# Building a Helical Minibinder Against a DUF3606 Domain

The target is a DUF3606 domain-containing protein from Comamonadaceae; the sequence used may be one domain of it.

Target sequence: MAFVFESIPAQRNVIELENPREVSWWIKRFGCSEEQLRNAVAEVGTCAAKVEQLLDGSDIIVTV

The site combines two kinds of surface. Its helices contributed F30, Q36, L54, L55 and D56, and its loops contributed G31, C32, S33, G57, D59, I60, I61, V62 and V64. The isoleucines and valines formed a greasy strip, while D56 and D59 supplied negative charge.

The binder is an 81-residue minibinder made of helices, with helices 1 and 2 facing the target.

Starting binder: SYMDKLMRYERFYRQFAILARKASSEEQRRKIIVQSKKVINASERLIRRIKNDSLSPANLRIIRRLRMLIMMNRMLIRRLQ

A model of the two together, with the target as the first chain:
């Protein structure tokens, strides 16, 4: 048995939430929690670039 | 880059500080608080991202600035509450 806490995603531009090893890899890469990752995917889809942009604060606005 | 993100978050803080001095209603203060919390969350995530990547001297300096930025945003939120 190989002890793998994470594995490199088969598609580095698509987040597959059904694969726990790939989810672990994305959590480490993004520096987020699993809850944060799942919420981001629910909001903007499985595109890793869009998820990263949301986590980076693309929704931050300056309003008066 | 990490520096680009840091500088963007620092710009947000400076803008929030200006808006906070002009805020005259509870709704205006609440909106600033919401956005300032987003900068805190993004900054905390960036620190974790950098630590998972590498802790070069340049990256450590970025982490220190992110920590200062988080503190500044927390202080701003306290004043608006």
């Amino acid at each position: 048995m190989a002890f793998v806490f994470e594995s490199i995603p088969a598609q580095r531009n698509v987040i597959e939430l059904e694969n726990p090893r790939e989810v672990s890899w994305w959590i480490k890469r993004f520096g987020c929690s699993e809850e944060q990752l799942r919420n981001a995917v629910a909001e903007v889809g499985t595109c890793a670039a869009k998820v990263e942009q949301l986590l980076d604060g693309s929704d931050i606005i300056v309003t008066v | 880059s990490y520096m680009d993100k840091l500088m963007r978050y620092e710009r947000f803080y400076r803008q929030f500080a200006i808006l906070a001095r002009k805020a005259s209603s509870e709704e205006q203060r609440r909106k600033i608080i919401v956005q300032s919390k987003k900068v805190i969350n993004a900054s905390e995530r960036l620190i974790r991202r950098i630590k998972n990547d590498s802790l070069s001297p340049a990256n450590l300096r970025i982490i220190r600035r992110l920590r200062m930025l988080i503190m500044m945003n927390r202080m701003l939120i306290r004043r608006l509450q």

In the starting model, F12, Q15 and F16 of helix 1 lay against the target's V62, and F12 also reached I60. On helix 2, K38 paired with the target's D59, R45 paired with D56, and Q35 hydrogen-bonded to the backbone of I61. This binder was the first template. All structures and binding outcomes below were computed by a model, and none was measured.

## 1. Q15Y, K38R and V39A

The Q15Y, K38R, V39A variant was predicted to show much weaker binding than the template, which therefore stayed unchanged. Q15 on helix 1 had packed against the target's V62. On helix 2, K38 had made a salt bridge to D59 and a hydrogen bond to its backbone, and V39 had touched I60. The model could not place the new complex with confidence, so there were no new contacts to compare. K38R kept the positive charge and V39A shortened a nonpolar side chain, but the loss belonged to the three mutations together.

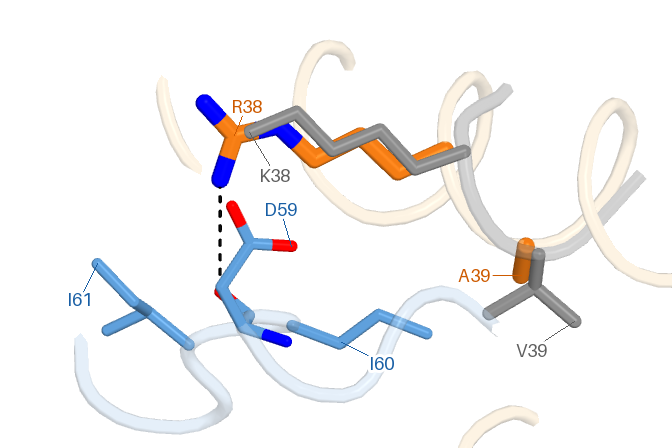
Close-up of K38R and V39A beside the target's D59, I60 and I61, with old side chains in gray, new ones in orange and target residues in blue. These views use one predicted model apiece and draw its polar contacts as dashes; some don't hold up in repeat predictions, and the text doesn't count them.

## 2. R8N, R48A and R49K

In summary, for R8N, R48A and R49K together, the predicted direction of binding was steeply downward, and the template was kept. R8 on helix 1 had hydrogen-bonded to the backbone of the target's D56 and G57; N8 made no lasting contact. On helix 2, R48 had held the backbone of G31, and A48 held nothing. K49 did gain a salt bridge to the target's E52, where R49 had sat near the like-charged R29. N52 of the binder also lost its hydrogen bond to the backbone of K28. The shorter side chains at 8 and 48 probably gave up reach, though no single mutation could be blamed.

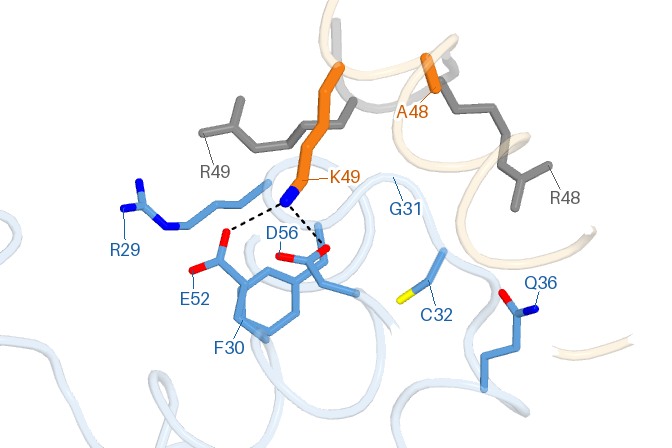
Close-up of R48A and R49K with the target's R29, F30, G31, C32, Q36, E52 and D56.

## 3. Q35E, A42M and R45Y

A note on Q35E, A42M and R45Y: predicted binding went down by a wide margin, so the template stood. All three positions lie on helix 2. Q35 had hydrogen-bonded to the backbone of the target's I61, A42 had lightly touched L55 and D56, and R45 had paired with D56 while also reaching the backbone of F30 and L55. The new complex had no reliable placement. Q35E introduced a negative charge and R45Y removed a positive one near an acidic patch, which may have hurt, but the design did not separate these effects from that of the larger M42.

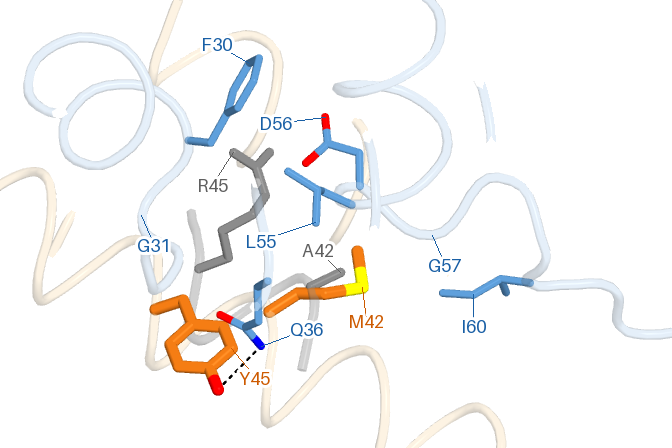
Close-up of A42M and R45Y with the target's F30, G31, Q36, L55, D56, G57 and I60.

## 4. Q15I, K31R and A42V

§ WHAT IS BEING ASKED: Your answer should be the lines of the listing above between the line holding "A model of the" and the line holding "structure tokens, strides", inclusive, restated word for word and alone.

§ TASK RESPONSE:
A model of the two together, with the target as the first chain:
């Protein structure tokens, strides 16, 4: 048995939430929690670039 | 880059500080608080991202600035509450 806490995603531009090893890899890469990752995917889809942009604060606005 | 993100978050803080001095209603203060919390969350995530990547001297300096930025945003939120 190989002890793998994470594995490199088969598609580095698509987040597959059904694969726990790939989810672990994305959590480490993004520096987020699993809850944060799942919420981001629910909001903007499985595109890793869009998820990263949301986590980076693309929704931050300056309003008066 | 990490520096680009840091500088963007620092710009947000400076803008929030200006808006906070002009805020005259509870709704205006609440909106600033919401956005300032987003900068805190993004900054905390960036620190974790950098630590998972590498802790070069340049990256450590970025982490220190992110920590200062988080503190500044927390202080701003306290004043608006």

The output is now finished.